Al final de la incubación, lave los tejidos una vez con medio y una vez con HBSS durante dos minutos por lavado. Después del segundo lavado, fijar las muestras en 4%paraformaldehído durante 30 minutos a temperatura ambiente seguido de dos lavados rápidos y suaves en HBSS. Después del segundo lavado, utilice fórceps de punta fina para extraer el hueso coclear, el ligamento espiral y la membrana tectorial y lavar el órgano aislado de Corti en HBSS.
Tenga especial cuidado al extraer la membrana tectorial transparente ya que el tejido de las células pilosas puede dañarse fácilmente durante este paso. Para etiquetar la F-actina, permeabilizar las muestras en 0.5%Triton X-100 en PBS complementado con 100 a 200 dilución de faloide con etiqueta fluorescente durante 30 minutos a temperatura ambiente protegida de la luz. Al final de la incubación, lave los tejidos de dos a tres veces en HBSS fresco por lavado, como se demuestra seguido de un solo lavado en PBS.
Utilice un medio de montaje adecuado para montar el órgano de los tejidos Corti en un microscopio de vidrio, deslice los lados de la estereocía del cabello e imagine las muestras en un microscopio confocal fluorescente utilizando el objetivo de inmersión de aceite 63X. Después de una incubación de dos horas con tres kilodalton dextran conjugados fluorescentemente con Texas Red, órgano de Corti explant de tipo salvaje postnatal día seis ratones demuestran un etiquetado robusto y específico de las células del cabello interior y exterior. Las imágenes de la estereocilia de las células pilosas y los cuerpos celulares revelan que sólo aquellas células que han incorporado tres kilodalton dextran Texas Red en su cuerpo celular también demostraron el etiquetado fluorescente de su estereocilia.
Es importante destacar que se observa una señal fluorescente uniforme a lo largo de la estereocilia con enriquecimiento en las puntas de las filas estereocilias más cortas donde se encuentra el canal de mecanotransducción. También se observan estructuras similares a las vesículas en el cuerpo celular de las células pilosas y las células auxiliares vecinas, lo que sugiere que dextran Texas Red también puede ser tomado por endocitosis. Más grande 10 kilodalton dextrans también produjo un patrón similar a la vesícula en el cuerpo celular de las células pilosas y las células de apoyo.
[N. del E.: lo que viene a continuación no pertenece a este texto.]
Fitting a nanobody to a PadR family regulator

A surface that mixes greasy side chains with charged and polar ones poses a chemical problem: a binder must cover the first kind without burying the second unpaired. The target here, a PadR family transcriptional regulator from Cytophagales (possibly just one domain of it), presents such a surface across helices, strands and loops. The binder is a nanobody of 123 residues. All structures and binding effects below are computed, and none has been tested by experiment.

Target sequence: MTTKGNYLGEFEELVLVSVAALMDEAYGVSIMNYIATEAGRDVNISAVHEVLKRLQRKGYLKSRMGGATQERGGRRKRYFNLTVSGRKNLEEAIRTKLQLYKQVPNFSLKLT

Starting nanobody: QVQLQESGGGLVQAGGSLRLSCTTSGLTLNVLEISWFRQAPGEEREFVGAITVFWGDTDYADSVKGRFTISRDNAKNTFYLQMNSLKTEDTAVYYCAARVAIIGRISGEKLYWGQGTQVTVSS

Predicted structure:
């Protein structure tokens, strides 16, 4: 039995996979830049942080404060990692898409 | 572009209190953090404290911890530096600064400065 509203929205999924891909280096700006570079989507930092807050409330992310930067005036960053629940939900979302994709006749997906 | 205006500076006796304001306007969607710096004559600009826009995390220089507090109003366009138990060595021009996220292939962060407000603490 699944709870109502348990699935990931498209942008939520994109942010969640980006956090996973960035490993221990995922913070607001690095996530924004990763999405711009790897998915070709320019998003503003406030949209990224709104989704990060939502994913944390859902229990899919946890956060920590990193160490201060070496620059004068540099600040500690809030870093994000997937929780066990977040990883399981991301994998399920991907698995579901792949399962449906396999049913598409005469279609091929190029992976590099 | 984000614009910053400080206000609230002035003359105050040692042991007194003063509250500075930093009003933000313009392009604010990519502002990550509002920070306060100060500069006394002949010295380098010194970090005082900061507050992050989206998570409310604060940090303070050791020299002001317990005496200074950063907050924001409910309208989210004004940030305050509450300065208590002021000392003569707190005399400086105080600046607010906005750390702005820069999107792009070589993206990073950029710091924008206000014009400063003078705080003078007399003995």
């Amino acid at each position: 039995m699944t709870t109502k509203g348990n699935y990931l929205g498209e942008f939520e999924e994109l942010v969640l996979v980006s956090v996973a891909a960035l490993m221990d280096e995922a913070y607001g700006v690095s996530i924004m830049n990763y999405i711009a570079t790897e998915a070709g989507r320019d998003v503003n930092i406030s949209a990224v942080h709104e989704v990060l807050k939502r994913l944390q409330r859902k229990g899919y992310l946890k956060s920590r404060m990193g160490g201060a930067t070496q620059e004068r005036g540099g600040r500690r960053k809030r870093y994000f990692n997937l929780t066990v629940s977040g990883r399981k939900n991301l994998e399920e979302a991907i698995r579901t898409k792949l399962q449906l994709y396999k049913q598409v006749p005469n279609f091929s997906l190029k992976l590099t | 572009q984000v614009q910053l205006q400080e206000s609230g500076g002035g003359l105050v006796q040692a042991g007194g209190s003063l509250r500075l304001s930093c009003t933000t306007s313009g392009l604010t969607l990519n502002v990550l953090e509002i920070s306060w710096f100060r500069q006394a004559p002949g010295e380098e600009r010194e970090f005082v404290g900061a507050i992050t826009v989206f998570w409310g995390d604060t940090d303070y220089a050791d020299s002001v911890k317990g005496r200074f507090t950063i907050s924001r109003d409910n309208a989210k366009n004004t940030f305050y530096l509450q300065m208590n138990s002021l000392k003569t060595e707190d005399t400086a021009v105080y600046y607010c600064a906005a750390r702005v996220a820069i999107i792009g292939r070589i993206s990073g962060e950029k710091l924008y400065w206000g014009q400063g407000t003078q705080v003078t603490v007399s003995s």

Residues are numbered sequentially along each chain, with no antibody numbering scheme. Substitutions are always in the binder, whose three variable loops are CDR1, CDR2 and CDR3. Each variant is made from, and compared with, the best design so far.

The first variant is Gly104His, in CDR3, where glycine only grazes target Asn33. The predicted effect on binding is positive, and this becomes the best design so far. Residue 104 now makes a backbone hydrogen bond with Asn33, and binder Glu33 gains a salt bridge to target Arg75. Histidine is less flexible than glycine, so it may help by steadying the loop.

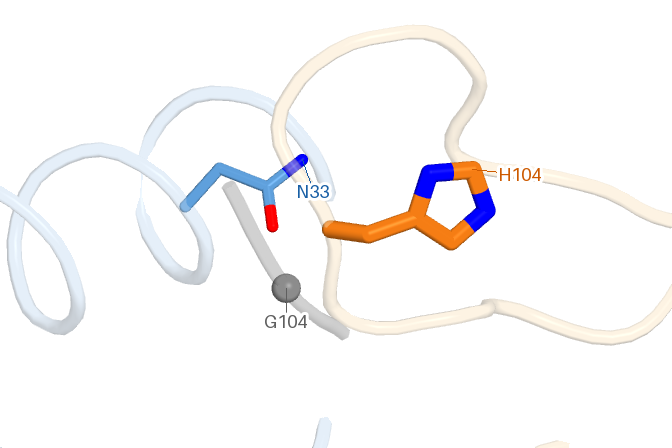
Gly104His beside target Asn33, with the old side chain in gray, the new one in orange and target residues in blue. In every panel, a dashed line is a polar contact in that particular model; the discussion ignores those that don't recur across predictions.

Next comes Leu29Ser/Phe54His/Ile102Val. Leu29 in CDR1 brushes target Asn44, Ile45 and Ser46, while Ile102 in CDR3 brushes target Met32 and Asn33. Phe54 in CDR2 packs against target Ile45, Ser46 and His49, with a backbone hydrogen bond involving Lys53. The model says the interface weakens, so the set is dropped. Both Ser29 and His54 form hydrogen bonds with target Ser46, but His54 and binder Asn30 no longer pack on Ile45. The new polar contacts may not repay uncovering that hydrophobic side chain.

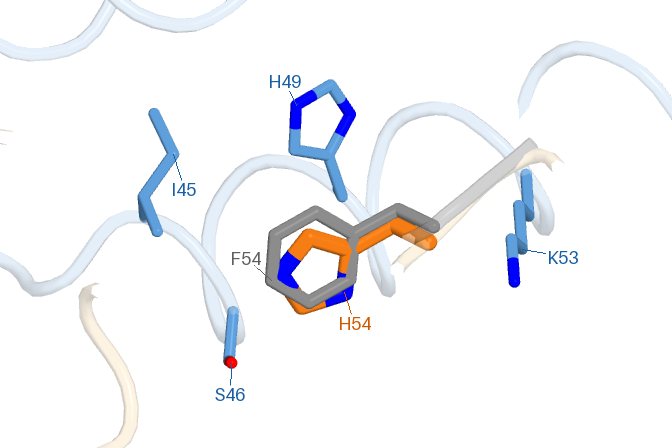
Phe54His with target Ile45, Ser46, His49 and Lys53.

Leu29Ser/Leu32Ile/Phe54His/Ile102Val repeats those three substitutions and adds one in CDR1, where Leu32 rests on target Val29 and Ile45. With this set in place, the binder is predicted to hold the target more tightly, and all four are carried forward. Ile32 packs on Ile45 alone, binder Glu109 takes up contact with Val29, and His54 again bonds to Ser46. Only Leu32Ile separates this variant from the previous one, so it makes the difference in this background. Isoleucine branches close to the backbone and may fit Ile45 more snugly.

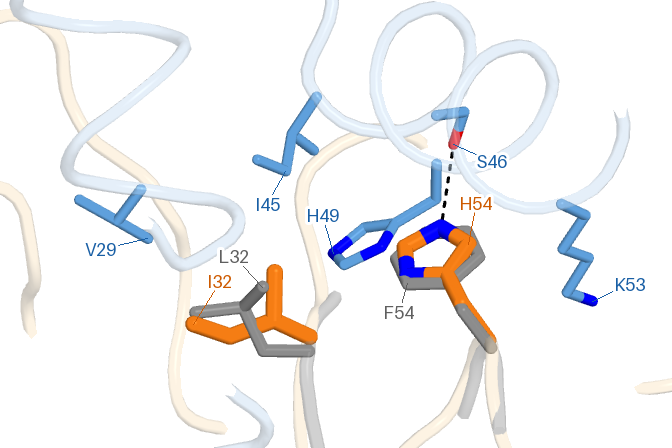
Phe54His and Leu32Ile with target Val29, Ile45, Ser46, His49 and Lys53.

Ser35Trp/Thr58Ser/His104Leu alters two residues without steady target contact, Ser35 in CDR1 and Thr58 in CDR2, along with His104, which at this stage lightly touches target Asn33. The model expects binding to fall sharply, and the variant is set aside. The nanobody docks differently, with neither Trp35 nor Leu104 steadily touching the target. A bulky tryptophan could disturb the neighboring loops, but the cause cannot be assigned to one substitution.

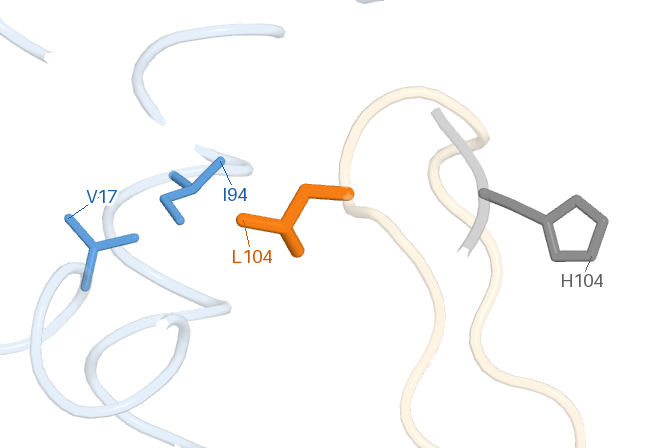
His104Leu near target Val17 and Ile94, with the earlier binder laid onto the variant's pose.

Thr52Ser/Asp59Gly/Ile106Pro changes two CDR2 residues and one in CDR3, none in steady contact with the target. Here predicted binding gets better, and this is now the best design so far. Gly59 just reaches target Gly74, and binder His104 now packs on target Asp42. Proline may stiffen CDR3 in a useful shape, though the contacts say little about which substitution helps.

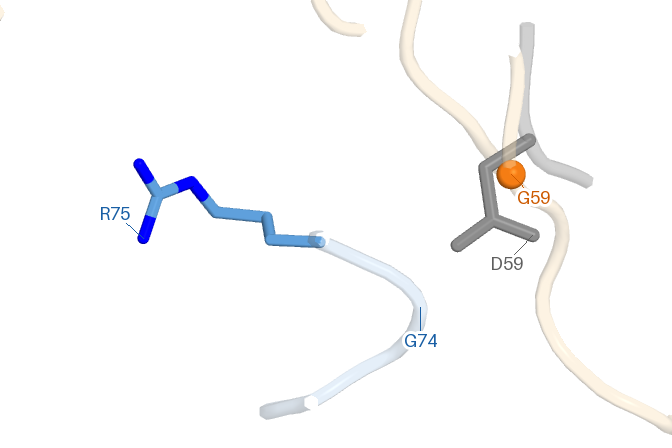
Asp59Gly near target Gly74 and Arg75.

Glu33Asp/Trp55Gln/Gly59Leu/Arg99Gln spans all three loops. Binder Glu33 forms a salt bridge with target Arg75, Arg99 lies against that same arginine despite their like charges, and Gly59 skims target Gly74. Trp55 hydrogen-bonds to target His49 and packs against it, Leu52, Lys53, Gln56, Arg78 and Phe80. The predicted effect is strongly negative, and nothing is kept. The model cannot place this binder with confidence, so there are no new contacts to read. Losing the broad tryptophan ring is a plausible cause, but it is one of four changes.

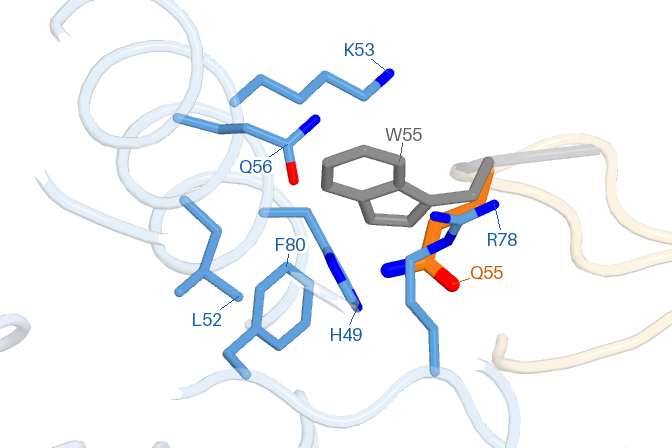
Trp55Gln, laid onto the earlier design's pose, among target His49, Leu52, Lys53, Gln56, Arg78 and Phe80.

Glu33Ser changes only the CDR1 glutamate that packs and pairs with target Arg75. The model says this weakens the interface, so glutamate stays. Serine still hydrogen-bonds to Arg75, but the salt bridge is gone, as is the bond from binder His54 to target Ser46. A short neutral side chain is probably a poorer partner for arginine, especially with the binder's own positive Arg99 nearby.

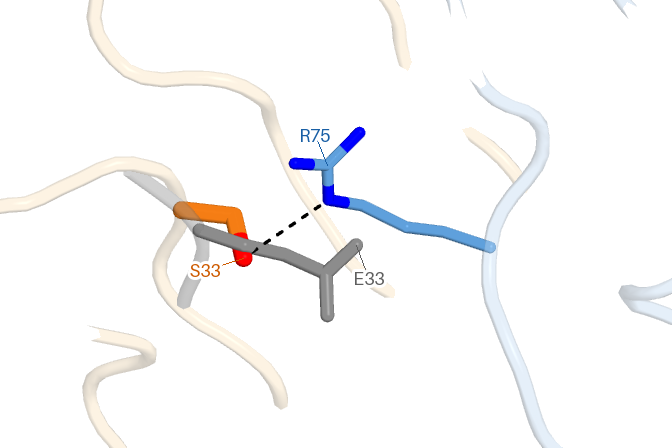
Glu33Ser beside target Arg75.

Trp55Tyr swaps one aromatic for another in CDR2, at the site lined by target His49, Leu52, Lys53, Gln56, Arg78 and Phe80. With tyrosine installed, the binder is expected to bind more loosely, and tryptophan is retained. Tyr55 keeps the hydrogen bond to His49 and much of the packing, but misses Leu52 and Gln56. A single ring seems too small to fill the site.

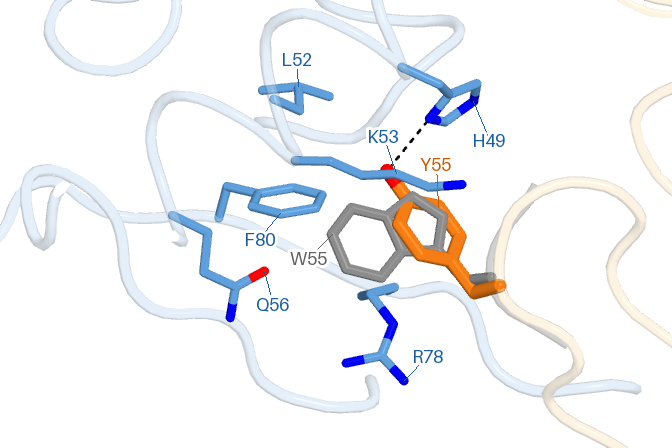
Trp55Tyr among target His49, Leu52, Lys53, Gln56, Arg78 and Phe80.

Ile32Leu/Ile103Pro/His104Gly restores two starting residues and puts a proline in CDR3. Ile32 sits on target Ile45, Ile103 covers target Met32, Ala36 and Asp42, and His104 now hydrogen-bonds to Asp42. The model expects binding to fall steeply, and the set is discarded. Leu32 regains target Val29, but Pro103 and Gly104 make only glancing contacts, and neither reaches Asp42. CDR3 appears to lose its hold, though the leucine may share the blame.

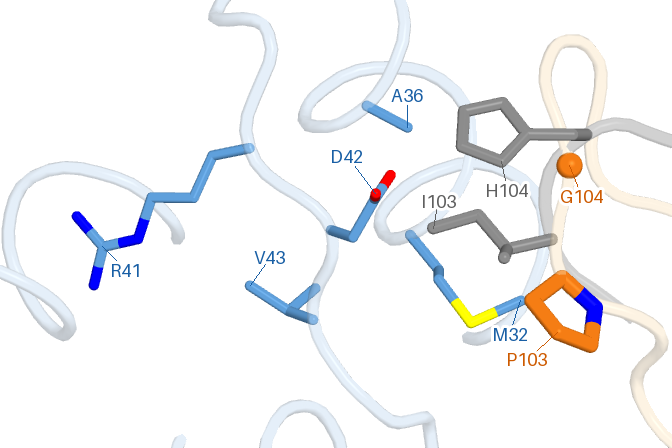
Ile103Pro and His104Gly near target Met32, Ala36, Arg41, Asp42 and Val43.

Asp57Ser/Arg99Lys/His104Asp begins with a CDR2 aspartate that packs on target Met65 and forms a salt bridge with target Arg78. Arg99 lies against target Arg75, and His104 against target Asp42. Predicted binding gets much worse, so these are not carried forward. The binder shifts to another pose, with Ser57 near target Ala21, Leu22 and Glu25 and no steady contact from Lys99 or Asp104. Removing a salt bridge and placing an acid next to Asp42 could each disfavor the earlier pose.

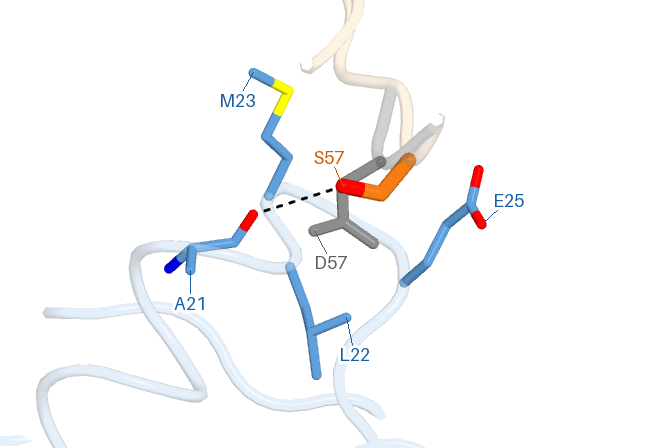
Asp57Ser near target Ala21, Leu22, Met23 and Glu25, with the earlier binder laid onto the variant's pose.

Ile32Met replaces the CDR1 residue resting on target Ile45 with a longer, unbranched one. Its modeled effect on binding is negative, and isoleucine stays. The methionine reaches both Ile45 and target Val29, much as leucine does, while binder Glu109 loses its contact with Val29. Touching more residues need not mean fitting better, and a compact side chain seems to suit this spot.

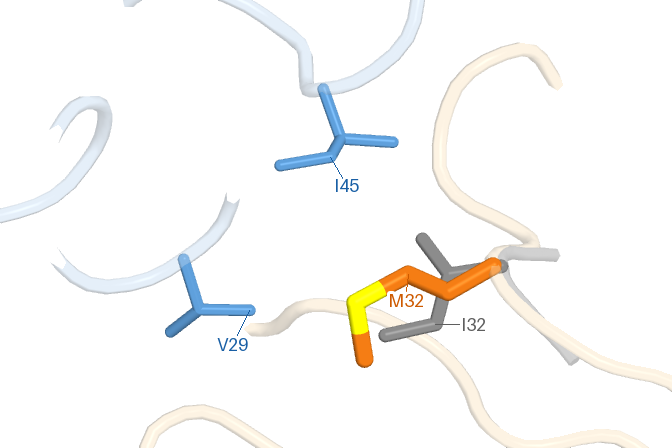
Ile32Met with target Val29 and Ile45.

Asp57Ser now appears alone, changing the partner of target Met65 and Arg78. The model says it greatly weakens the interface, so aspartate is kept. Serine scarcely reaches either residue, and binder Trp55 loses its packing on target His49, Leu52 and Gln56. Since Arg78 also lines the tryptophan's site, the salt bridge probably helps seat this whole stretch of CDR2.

En particular, la presencia de un quelante de calcio o bloqueadores de canales de mecanotransducción previene el etiquetado de estereocilias y la absorción de tres kilodalton dextran Texas Red en las células pilosas. El patrón similar a la vesícula todavía se observa en presencia de bloqueo del canal de mecanotransducción, sin embargo, lo que indica que este patrón de absorción es independiente de los canales funcionales del MET. Es muy importante diseccionar cuidadosamente el órgano del tejido Corti y confirmar la orientación adecuada de las células pilosas antes de montar el tejido para la toma de imágenes.
Después del etiquetado de dextrán de las células pilosas vivas y funcionales, se puede realizar una inmunosumanidad del tejido fijo para identificar tipos celulares específicos de proteínas de interés.